Where a line of the records contains the word "reference", show that line.

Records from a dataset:
────

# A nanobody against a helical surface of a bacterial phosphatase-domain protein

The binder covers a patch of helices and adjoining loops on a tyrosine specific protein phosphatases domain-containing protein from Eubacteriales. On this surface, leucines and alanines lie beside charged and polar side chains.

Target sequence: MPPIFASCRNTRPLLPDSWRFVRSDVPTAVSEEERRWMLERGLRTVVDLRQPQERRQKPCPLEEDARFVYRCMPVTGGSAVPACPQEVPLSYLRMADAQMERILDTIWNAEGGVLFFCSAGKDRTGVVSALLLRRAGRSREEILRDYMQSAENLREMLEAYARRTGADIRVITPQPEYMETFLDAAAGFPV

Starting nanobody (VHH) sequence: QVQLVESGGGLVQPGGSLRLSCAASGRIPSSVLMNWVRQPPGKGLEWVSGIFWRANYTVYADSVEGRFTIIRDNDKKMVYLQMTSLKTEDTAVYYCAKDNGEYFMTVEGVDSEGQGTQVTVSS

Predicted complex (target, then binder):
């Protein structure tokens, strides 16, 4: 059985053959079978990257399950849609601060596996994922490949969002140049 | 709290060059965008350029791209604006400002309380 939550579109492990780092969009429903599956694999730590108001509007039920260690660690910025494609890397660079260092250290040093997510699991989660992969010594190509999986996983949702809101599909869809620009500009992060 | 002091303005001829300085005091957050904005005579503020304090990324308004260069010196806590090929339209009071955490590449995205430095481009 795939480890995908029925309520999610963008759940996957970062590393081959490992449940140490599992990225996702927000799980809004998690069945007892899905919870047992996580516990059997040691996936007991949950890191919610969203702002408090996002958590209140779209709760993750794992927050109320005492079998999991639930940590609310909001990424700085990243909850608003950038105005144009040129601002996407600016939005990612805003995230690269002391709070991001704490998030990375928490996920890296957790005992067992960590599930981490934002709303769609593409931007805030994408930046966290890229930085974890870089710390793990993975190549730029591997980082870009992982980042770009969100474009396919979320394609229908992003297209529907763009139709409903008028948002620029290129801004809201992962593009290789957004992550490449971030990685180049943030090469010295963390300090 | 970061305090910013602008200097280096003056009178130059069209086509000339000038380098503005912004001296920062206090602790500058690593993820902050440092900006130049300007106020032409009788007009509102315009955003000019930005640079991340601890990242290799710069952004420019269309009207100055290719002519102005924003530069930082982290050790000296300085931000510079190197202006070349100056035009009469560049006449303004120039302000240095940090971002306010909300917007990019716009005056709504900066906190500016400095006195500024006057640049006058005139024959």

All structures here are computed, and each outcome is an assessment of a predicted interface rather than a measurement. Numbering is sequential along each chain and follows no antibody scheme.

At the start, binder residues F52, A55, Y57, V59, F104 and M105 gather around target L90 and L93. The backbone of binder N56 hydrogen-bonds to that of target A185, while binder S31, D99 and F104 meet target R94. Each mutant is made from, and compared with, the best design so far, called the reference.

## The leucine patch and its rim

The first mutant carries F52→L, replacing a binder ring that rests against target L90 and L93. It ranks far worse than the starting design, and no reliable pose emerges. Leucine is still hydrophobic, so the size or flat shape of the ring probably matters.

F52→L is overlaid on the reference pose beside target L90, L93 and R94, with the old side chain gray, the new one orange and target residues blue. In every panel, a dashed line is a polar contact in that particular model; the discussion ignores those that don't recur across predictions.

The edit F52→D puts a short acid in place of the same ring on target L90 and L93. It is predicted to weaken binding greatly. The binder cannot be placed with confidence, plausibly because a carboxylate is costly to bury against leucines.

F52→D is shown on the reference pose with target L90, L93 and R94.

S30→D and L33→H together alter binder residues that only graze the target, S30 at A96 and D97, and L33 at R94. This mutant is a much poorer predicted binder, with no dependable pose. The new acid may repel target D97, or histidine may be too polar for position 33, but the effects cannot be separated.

────

Output of the exercise ▸
At the start, binder residues F52, A55, Y57, V59, F104 and M105 gather around target L90 and L93. The backbone of binder N56 hydrogen-bonds to that of target A185, while binder S31, D99 and F104 meet target R94. Each mutant is made from, and compared with, the best design so far, called the reference.
F52→L is overlaid on the reference pose beside target L90, L93 and R94, with the old side chain gray, the new one orange and target residues blue. In every panel, a dashed line is a polar contact in that particular model; the discussion ignores those that don't recur across predictions.
F52→D is shown on the reference pose with target L90, L93 and R94.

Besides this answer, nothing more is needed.